-- Data follows --

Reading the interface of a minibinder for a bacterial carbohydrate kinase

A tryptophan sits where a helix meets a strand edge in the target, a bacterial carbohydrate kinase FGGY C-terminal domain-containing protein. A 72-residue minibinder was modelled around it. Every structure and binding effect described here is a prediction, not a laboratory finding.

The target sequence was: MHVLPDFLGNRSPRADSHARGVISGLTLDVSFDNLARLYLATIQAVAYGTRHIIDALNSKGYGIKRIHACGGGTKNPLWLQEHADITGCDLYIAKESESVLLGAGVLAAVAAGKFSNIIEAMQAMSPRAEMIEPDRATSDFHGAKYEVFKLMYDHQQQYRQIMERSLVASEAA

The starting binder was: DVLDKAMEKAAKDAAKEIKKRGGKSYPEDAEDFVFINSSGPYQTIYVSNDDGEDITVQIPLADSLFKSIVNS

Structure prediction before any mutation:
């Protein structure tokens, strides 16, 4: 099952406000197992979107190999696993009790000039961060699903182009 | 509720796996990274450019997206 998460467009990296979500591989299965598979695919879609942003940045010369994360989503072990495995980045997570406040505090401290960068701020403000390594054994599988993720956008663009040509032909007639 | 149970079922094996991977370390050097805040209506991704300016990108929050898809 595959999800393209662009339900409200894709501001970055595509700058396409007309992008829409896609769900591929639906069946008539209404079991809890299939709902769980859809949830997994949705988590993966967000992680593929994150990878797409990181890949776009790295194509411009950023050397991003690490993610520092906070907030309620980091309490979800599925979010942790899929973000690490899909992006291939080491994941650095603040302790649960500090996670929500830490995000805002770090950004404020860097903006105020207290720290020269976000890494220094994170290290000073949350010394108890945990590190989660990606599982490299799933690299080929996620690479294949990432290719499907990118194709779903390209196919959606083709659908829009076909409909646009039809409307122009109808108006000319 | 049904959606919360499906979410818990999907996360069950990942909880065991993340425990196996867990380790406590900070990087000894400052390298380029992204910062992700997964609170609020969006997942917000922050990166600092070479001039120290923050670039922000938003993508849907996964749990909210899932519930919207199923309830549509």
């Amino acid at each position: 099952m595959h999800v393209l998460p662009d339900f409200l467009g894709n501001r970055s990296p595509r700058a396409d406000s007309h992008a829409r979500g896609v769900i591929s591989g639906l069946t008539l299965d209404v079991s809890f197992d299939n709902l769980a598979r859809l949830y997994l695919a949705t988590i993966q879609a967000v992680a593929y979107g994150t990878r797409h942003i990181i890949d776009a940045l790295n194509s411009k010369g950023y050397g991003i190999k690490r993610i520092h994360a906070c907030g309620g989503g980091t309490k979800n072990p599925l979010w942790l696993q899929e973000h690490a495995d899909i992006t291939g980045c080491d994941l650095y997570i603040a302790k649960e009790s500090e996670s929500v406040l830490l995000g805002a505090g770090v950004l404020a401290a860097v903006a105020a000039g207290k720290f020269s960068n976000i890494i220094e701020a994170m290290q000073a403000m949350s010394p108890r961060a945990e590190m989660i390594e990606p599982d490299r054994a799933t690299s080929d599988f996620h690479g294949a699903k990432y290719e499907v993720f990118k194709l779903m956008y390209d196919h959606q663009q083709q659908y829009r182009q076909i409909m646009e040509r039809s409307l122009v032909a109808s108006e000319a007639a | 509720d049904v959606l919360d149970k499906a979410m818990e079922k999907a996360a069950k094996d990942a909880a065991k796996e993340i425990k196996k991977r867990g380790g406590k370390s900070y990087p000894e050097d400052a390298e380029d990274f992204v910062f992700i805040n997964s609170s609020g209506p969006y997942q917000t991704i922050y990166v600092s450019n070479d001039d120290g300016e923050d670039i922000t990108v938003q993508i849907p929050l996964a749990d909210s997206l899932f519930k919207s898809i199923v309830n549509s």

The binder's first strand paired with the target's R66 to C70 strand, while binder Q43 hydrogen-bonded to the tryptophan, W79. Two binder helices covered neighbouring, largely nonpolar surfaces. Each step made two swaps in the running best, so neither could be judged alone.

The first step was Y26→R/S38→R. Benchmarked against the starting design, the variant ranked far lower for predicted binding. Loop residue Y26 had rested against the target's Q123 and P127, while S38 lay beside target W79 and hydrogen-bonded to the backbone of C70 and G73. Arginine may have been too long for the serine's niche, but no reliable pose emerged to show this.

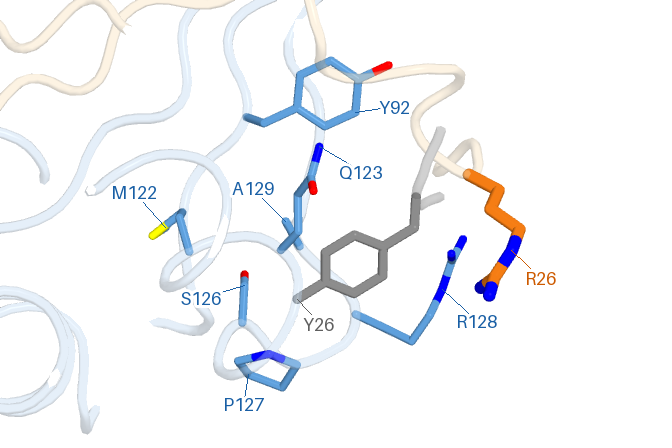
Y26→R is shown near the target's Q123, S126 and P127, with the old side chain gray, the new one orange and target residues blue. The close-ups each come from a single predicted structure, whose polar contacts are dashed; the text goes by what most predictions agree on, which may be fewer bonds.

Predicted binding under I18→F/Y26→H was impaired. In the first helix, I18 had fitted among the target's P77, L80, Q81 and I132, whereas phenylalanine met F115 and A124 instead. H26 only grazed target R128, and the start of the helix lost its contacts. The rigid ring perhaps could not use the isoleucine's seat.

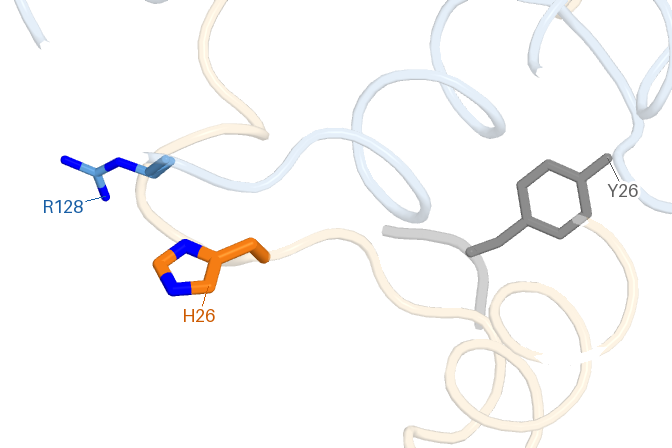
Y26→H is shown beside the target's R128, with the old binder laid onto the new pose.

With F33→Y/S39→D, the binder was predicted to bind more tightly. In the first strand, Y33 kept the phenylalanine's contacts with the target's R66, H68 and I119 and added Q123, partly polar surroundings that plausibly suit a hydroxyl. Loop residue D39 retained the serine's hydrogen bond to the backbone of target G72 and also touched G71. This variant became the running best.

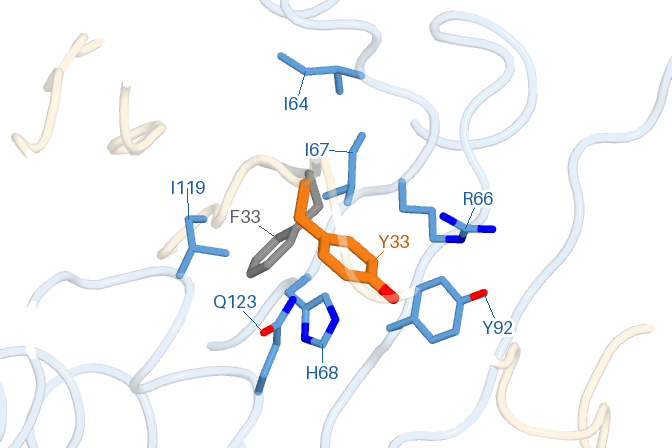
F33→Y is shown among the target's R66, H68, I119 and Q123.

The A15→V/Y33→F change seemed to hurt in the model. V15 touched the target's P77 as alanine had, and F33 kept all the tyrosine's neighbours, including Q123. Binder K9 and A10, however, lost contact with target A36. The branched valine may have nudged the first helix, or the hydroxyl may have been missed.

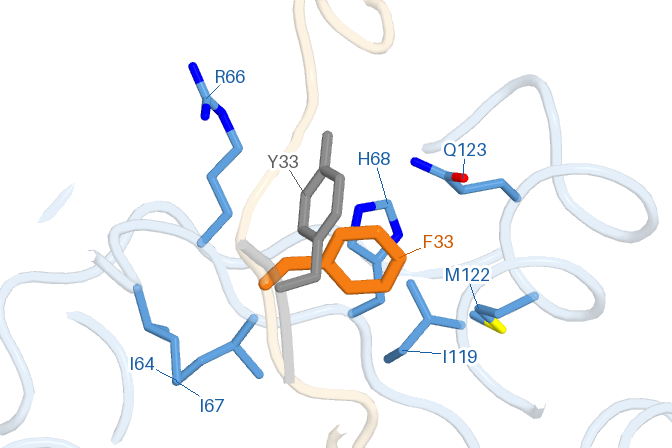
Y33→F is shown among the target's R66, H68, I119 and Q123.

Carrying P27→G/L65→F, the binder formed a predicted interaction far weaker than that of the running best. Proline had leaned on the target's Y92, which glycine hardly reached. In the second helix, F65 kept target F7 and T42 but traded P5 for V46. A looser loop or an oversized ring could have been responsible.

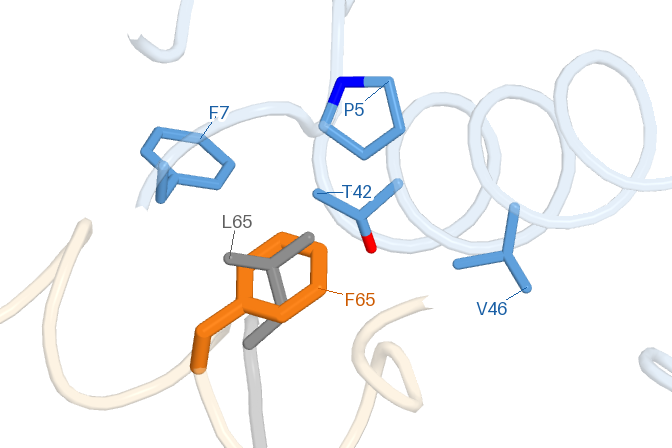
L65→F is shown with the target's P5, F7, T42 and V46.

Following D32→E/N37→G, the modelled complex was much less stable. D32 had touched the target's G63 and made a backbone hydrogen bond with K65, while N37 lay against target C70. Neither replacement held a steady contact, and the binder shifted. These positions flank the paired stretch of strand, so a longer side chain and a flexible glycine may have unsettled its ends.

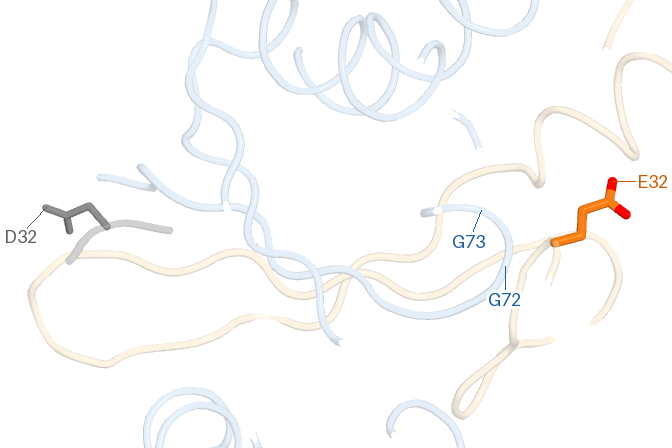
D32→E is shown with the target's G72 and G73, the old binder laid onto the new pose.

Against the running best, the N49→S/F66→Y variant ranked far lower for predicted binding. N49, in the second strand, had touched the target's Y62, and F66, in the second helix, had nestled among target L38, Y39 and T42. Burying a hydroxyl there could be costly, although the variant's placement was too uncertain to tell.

-- Data concluded --

§ **About this task**: Copy every line above exactly, leaving no picture in the copy.

§ **Problem solution**:
Reading the interface of a minibinder for a bacterial carbohydrate kinase

A tryptophan sits where a helix meets a strand edge in the target, a bacterial carbohydrate kinase FGGY C-terminal domain-containing protein. A 72-residue minibinder was modelled around it. Every structure and binding effect described here is a prediction, not a laboratory finding.

The target sequence was: MHVLPDFLGNRSPRADSHARGVISGLTLDVSFDNLARLYLATIQAVAYGTRHIIDALNSKGYGIKRIHACGGGTKNPLWLQEHADITGCDLYIAKESESVLLGAGVLAAVAAGKFSNIIEAMQAMSPRAEMIEPDRATSDFHGAKYEVFKLMYDHQQQYRQIMERSLVASEAA

The starting binder was: DVLDKAMEKAAKDAAKEIKKRGGKSYPEDAEDFVFINSSGPYQTIYVSNDDGEDITVQIPLADSLFKSIVNS

Structure prediction before any mutation:
């Protein structure tokens, strides 16, 4: 099952406000197992979107190999696993009790000039961060699903182009 | 509720796996990274450019997206 998460467009990296979500591989299965598979695919879609942003940045010369994360989503072990495995980045997570406040505090401290960068701020403000390594054994599988993720956008663009040509032909007639 | 149970079922094996991977370390050097805040209506991704300016990108929050898809 595959999800393209662009339900409200894709501001970055595509700058396409007309992008829409896609769900591929639906069946008539209404079991809890299939709902769980859809949830997994949705988590993966967000992680593929994150990878797409990181890949776009790295194509411009950023050397991003690490993610520092906070907030309620980091309490979800599925979010942790899929973000690490899909992006291939080491994941650095603040302790649960500090996670929500830490995000805002770090950004404020860097903006105020207290720290020269976000890494220094994170290290000073949350010394108890945990590190989660990606599982490299799933690299080929996620690479294949990432290719499907990118194709779903390209196919959606083709659908829009076909409909646009039809409307122009109808108006000319 | 049904959606919360499906979410818990999907996360069950990942909880065991993340425990196996867990380790406590900070990087000894400052390298380029992204910062992700997964609170609020969006997942917000922050990166600092070479001039120290923050670039922000938003993508849907996964749990909210899932519930919207199923309830549509």
């Amino acid at each position: 099952m595959h999800v393209l998460p662009d339900f409200l467009g894709n501001r970055s990296p595509r700058a396409d406000s007309h992008a829409r979500g896609v769900i591929s591989g639906l069946t008539l299965d209404v079991s809890f197992d299939n709902l769980a598979r859809l949830y997994l695919a949705t988590i993966q879609a967000v992680a593929y979107g994150t990878r797409h942003i990181i890949d776009a940045l790295n194509s411009k010369g950023y050397g991003i190999k690490r993610i520092h994360a906070c907030g309620g989503g980091t309490k979800n072990p599925l979010w942790l696993q899929e973000h690490a495995d899909i992006t291939g980045c080491d994941l650095y997570i603040a302790k649960e009790s500090e996670s929500v406040l830490l995000g805002a505090g770090v950004l404020a401290a860097v903006a105020a000039g207290k720290f020269s960068n976000i890494i220094e701020a994170m290290q000073a403000m949350s010394p108890r961060a945990e590190m989660i390594e990606p599982d490299r054994a799933t690299s080929d599988f996620h690479g294949a699903k990432y290719e499907v993720f990118k194709l779903m956008y390209d196919h959606q663009q083709q659908y829009r182009q076909i409909m646009e040509r039809s409307l122009v032909a109808s108006e000319a007639a | 509720d049904v959606l919360d149970k499906a979410m818990e079922k999907a996360a069950k094996d990942a909880a065991k796996e993340i425990k196996k991977r867990g380790g406590k370390s900070y990087p000894e050097d400052a390298e380029d990274f992204v910062f992700i805040n997964s609170s609020g209506p969006y997942q917000t991704i922050y990166v600092s450019n070479d001039d120290g300016e923050d670039i922000t990108v938003q993508i849907p929050l996964a749990d909210s997206l899932f519930k919207s898809i199923v309830n549509s």

The binder's first strand paired with the target's R66 to C70 strand, while binder Q43 hydrogen-bonded to the tryptophan, W79. Two binder helices covered neighbouring, largely nonpolar surfaces. Each step made two swaps in the running best, so neither could be judged alone.

The first step was Y26→R/S38→R. Benchmarked against the starting design, the variant ranked far lower for predicted binding. Loop residue Y26 had rested against the target's Q123 and P127, while S38 lay beside target W79 and hydrogen-bonded to the backbone of C70 and G73. Arginine may have been too long for the serine's niche, but no reliable pose emerged to show this.

Y26→R is shown near the target's Q123, S126 and P127, with the old side chain gray, the new one orange and target residues blue. The close-ups each come from a single predicted structure, whose polar contacts are dashed; the text goes by what most predictions agree on, which may be fewer bonds.

Predicted binding under I18→F/Y26→H was impaired. In the first helix, I18 had fitted among the target's P77, L80, Q81 and I132, whereas phenylalanine met F115 and A124 instead. H26 only grazed target R128, and the start of the helix lost its contacts. The rigid ring perhaps could not use the isoleucine's seat.

Y26→H is shown beside the target's R128, with the old binder laid onto the new pose.

With F33→Y/S39→D, the binder was predicted to bind more tightly. In the first strand, Y33 kept the phenylalanine's contacts with the target's R66, H68 and I119 and added Q123, partly polar surroundings that plausibly suit a hydroxyl. Loop residue D39 retained the serine's hydrogen bond to the backbone of target G72 and also touched G71. This variant became the running best.

F33→Y is shown among the target's R66, H68, I119 and Q123.

The A15→V/Y33→F change seemed to hurt in the model. V15 touched the target's P77 as alanine had, and F33 kept all the tyrosine's neighbours, including Q123. Binder K9 and A10, however, lost contact with target A36. The branched valine may have nudged the first helix, or the hydroxyl may have been missed.

Y33→F is shown among the target's R66, H68, I119 and Q123.

Carrying P27→G/L65→F, the binder formed a predicted interaction far weaker than that of the running best. Proline had leaned on the target's Y92, which glycine hardly reached. In the second helix, F65 kept target F7 and T42 but traded P5 for V46. A looser loop or an oversized ring could have been responsible.

L65→F is shown with the target's P5, F7, T42 and V46.

Following D32→E/N37→G, the modelled complex was much less stable. D32 had touched the target's G63 and made a backbone hydrogen bond with K65, while N37 lay against target C70. Neither replacement held a steady contact, and the binder shifted. These positions flank the paired stretch of strand, so a longer side chain and a flexible glycine may have unsettled its ends.

D32→E is shown with the target's G72 and G73, the old binder laid onto the new pose.

Against the running best, the N49→S/F66→Y variant ranked far lower for predicted binding. N49, in the second strand, had touched the target's Y62, and F66, in the second helix, had nestled among target L38, Y39 and T42. Burying a hydroxyl there could be costly, although the variant's placement was too uncertain to tell.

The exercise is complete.